慢慢慢!當日把她交給卜家,此樁事情便已了結,干他屁事!自己發了瘋不成,竟要擔那生平最恨的責任問題。
沉思間,店小二進來送了盆子伺候他們洗手擦臉,花牡丹搖手拒絕了;馮即安回神,自袖子裡掏出一封信。
「小二哥,能否請劉寡婦過來一敘?」
店小二收了盆,盯著他,沒好氣的開口:「咱們姑奶奶只煮飯,不見客。」
他笑一笑,和花牡丹對望一眼,並沒說什麼。
「那好吧,勞小哥您把這封信交給她,就說是京城裡頭一位浣姑娘交代的。」
原來那漫不經心的眼神跳動了一下,店小二重新打量他,之後換上了另一副面孔。「你等等。」
☆ ☆ ☆
在廚房忙著的梁紅豆停下手邊的事,把信接過。
紅豆妹子展悅:
相思藥材一味隨人附上,請點收。
為姐只有一句勸:謀事在人,成事在天,
諸事切莫過於強求,緣分尤甚。
望妹子謹記於心。
姐浣字
原來馮即安會出現在蘇州,並不是偶然,是浣姐的撮合了。但是……從樊家樓撞上他的意外事件起,可就不能算是巧合了,那簡直是……一思及此,梁紅豆垂下頭,兩頰的紅暈不經意的流露出了女兒家的羞態;但隨即,她咬住唇角,冒火地想起昨兒夜裡馮即安試圖調戲她的那一幕。
「喂喂!喂!」
梁紅豆驚喘一聲,本能地把信箋朝腰後藏去,然後有些不知所措的盯著眼前的翠衫少女。
「發傻呀你。」溫喜綾瞪她一眼。
「你再這麼偷偷摸摸的進來嚇人,下回我報官捉你。」梁紅豆威脅道。
「拿來。」
「拿什麼?」梁紅豆臉上裝迷糊,身後十指齊動,把信揉得一團亂。
「再揉,你再揉呀,把東西揉掉有啥用,心虛。
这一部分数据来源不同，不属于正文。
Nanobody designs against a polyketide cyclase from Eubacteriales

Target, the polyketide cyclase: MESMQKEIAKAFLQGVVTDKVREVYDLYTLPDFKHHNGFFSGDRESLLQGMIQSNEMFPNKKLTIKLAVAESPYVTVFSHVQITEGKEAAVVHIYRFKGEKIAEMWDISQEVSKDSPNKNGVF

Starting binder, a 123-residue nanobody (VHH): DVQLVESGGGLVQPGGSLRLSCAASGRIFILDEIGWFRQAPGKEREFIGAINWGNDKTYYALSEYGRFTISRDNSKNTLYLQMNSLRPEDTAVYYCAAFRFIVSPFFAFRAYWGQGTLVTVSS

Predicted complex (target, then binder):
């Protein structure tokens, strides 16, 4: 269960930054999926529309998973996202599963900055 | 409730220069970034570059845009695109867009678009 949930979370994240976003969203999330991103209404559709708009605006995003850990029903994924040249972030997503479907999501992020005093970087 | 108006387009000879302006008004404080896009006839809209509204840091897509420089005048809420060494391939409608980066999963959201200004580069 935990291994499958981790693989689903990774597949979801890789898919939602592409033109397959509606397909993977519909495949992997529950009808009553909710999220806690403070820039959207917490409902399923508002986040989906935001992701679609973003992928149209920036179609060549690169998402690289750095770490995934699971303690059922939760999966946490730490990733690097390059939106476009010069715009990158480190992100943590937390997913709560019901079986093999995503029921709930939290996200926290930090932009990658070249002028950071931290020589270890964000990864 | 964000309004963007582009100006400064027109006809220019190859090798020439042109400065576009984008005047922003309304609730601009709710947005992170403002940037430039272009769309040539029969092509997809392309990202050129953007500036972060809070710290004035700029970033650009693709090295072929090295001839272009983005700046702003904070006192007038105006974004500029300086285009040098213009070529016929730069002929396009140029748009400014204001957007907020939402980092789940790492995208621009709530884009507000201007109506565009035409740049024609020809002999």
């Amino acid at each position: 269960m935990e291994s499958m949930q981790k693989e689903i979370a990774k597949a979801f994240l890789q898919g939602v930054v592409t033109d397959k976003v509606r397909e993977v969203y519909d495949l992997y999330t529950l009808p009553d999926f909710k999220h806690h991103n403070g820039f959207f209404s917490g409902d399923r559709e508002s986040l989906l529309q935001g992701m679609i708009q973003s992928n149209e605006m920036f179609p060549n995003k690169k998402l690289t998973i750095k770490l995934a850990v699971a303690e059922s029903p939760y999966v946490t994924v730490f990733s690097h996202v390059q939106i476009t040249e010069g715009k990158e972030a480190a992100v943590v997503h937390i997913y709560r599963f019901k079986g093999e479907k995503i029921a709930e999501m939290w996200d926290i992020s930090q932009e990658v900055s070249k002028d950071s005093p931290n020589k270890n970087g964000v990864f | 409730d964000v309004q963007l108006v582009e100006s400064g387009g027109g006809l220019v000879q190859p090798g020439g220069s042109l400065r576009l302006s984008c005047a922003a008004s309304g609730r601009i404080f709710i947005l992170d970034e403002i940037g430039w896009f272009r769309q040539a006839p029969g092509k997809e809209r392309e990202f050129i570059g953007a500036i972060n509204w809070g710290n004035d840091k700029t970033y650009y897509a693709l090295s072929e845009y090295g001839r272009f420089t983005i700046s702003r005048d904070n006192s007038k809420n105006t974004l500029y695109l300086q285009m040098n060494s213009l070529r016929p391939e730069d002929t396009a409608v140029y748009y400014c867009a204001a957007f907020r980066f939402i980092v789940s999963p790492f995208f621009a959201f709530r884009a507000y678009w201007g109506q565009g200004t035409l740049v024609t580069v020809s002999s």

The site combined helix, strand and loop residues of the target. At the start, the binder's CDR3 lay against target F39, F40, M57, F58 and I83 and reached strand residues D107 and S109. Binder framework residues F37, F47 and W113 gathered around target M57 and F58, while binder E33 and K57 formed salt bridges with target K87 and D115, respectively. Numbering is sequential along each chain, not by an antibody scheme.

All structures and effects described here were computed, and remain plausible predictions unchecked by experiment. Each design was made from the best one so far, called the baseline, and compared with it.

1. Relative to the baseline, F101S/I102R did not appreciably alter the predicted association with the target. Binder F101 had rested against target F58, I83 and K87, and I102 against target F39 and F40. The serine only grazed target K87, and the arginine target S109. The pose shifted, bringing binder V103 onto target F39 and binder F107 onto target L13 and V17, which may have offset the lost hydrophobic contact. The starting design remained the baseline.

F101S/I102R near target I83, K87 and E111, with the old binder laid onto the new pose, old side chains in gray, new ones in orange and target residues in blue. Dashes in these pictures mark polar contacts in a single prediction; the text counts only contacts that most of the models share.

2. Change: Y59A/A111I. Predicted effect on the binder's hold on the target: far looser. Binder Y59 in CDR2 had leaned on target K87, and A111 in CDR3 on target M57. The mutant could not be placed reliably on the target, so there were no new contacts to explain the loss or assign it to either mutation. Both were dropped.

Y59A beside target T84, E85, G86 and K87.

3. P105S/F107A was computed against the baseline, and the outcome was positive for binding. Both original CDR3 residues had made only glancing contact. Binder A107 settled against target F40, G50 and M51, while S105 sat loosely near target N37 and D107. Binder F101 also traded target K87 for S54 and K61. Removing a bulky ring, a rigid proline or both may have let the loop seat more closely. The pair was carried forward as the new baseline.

」溫喜綾沒好氣的冷哼一聲,睇著她臉上的紅暈,下一秒鐘,立刻涎著一張笑瞇瞇的臉貼向前去。
「什麼好東西嘛,借我看看會怎麼樣?」
「只是……只是藥方子,治……治頭疼的。」
「是嗎?我還以為是哪家撞昏頭的秀才愛慕你的艷情詩呢。」
「少鬼扯了。」紅著臉低低的斥罵一聲,梁紅豆快速的將紙張投進爐灶。
「到這兒來幹嘛?」
溫喜綾瞪著她,然後開始大搖其頭。
「搖什麼搖,」梁紅豆狠狠拍了她頭一下。「會搖昏、搖笨的,你知不知道!?傻子。」
哎呀一聲,溫喜綾連連退了好幾步。
「你這麼才會把人給打昏、打笨呢。」
「知道就好,再這麼胡說瞎說,你看著辦。」
「嘖嘖嘖!那封信一定大大大大有問題,把你搞成這樣失魂落魄。說吧,到底是誰?」
「一早說什麼瘋話,我聽不懂啦。」梁紅豆匆匆越過她,從架上拎起厚重的砧板,嘴裡沒好氣的叨念著:「到底有什麼事情,快點說行不行?」
挖不出什麼小道消息,溫喜綾不甘心的撇撇嘴。「什麼事情?你還敢問我有什麼事情!你真是貴人呀,忘事本事忒大,是誰昨兒個說吃完桂花糕後,今天要請我吃紫蘇梅?」
「你還敢說!你差點害死我。」
溫喜綾難以置信:「你偷襲失敗?」
梁紅豆張嘴欲言,突然又搖頭。「當然沒有,我把東西拿回來了。」
「真的?」
「真的。」她乾笑,失敗這兩個字怎能隨便亂講,尤其那一晚又是這麼丟臉的下場。要不是後來馮即安被她吵得頭疼,怎麼會輕易放她走。